O ministro André Mendonça, do Supremo Tribunal Federal (STF), foi sorteado nesta terça-feira (17) para relatar o pedido de prorrogação dos trabalhos da Comissão Parlamentar Mista de Inquérito (CPMI) do INSS. A decisão ocorre após o presidente da comissão, senador Carlos Viana (Podemos-MG), protocolar um mandado de segurança no STF na sexta-feira (13), buscando obrigar o presidente do Senado, Davi Alcolumbre (União-AP), a ler o requerimento de prorrogação. Os trabalhos da CPMI estão previstos para acabar no dia 28 deste mês, e a movimentação judicial reflete a tensão política em torno do caso.

Segundo o senador Carlos Viana, há omissão de Alcolumbre e da Mesa Diretora ao não receberem o requerimento de prorrogação. Em seu argumento, a CPMI afirma: "A Mesa Diretora e o presidente do Congresso Nacional, Davi Alcolumbre, não querem adotar as providências necessárias para a prorrogação da CPMI do INSS, desde a não determinação de recebimento do requerimento até a não promoção da leitura do referido pedido de extensão de prazo na sessão do Senado Federal ou do Congresso Nacional". Essa postura, segundo a comissão, impede a continuidade das investigações sobre irregularidades no Instituto Nacional do Seguro Social (INSS).

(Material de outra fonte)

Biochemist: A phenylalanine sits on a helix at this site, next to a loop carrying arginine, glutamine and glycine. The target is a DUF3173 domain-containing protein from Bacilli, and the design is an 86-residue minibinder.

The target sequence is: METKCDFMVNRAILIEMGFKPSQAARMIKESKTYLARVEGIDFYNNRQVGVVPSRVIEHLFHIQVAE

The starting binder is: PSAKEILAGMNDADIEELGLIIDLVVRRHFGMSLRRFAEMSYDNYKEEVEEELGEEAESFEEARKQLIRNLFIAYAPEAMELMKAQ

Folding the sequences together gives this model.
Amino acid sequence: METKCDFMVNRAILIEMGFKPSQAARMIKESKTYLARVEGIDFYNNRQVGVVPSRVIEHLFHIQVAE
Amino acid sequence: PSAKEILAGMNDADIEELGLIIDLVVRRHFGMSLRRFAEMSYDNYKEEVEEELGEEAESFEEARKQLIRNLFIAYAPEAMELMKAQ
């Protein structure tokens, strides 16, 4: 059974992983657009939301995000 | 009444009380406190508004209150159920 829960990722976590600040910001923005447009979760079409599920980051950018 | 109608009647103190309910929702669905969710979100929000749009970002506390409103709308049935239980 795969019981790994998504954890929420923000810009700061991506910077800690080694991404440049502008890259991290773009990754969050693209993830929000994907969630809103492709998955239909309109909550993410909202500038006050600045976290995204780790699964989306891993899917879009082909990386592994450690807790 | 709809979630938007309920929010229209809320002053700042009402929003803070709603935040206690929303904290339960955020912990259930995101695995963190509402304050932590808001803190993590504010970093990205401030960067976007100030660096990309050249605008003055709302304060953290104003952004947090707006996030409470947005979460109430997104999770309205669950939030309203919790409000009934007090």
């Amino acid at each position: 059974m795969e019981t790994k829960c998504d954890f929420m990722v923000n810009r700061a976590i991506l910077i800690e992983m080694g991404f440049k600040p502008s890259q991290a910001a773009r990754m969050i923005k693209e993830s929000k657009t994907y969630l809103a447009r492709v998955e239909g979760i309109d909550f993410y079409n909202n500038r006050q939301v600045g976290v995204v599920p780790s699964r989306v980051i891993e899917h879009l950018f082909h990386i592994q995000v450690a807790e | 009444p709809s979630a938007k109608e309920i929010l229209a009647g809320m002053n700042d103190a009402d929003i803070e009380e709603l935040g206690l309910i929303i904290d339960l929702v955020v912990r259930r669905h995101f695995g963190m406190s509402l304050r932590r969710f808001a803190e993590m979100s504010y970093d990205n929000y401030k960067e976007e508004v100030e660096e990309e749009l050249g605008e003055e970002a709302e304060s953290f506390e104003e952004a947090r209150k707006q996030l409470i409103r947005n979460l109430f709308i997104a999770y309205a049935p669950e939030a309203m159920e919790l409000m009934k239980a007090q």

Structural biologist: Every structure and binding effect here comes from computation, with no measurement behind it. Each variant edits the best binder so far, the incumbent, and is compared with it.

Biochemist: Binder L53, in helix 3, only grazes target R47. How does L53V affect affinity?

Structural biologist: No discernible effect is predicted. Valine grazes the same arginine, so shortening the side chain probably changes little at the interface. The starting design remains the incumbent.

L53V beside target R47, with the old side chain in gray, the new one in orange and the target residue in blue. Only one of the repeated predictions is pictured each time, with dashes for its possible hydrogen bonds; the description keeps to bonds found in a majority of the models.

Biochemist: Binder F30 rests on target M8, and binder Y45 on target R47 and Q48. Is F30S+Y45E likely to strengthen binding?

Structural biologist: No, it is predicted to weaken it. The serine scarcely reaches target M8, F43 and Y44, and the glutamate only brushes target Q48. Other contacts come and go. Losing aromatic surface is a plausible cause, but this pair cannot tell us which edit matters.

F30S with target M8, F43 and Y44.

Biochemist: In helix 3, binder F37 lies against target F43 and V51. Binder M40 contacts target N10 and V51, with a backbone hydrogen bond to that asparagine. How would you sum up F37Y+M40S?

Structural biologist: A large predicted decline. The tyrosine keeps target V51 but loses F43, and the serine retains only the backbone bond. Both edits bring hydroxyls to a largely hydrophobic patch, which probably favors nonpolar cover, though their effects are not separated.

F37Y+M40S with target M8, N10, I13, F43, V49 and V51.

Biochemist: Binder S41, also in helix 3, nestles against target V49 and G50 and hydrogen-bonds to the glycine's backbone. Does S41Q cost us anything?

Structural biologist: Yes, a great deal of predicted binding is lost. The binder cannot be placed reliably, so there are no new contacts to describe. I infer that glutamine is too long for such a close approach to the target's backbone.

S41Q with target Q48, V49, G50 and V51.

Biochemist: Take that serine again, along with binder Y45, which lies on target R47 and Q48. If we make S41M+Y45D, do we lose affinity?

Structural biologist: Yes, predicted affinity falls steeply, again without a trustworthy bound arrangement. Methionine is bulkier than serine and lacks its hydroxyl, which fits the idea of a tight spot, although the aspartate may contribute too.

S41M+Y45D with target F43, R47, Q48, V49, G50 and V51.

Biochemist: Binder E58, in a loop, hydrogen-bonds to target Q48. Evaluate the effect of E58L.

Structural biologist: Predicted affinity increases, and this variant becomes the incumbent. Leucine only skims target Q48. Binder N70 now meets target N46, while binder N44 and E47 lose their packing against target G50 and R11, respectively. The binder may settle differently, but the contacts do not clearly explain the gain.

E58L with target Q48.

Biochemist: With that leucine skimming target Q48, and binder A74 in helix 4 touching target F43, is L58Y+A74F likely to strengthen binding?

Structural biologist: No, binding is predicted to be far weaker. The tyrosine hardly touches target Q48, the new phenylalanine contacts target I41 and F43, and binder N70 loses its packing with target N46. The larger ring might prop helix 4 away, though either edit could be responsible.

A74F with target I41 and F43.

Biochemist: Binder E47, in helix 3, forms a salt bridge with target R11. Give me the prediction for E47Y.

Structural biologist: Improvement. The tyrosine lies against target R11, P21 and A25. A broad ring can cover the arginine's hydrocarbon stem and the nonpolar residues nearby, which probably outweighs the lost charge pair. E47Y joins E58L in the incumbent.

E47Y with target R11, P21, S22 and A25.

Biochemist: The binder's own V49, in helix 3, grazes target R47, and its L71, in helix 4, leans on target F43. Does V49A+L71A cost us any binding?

O caso ganha contornos ainda mais complexos devido ao envolvimento de Mendonça em outros processos relacionados. O ministro também é relator do inquérito que apura as fraudes no Banco Master, instituição ligada a Daniel Vorcaro, banqueiro investigado pela CPMI do INSS. Recentemente, Mendonça proibiu a comissão de ter acesso a novos dados da quebra de sigilos bancário, fiscal e telemático de Vorcaro, determinando que os documentos, guardados em uma sala-cofre da CPMI no Senado, sejam devolvidos à Polícia Federal (PF).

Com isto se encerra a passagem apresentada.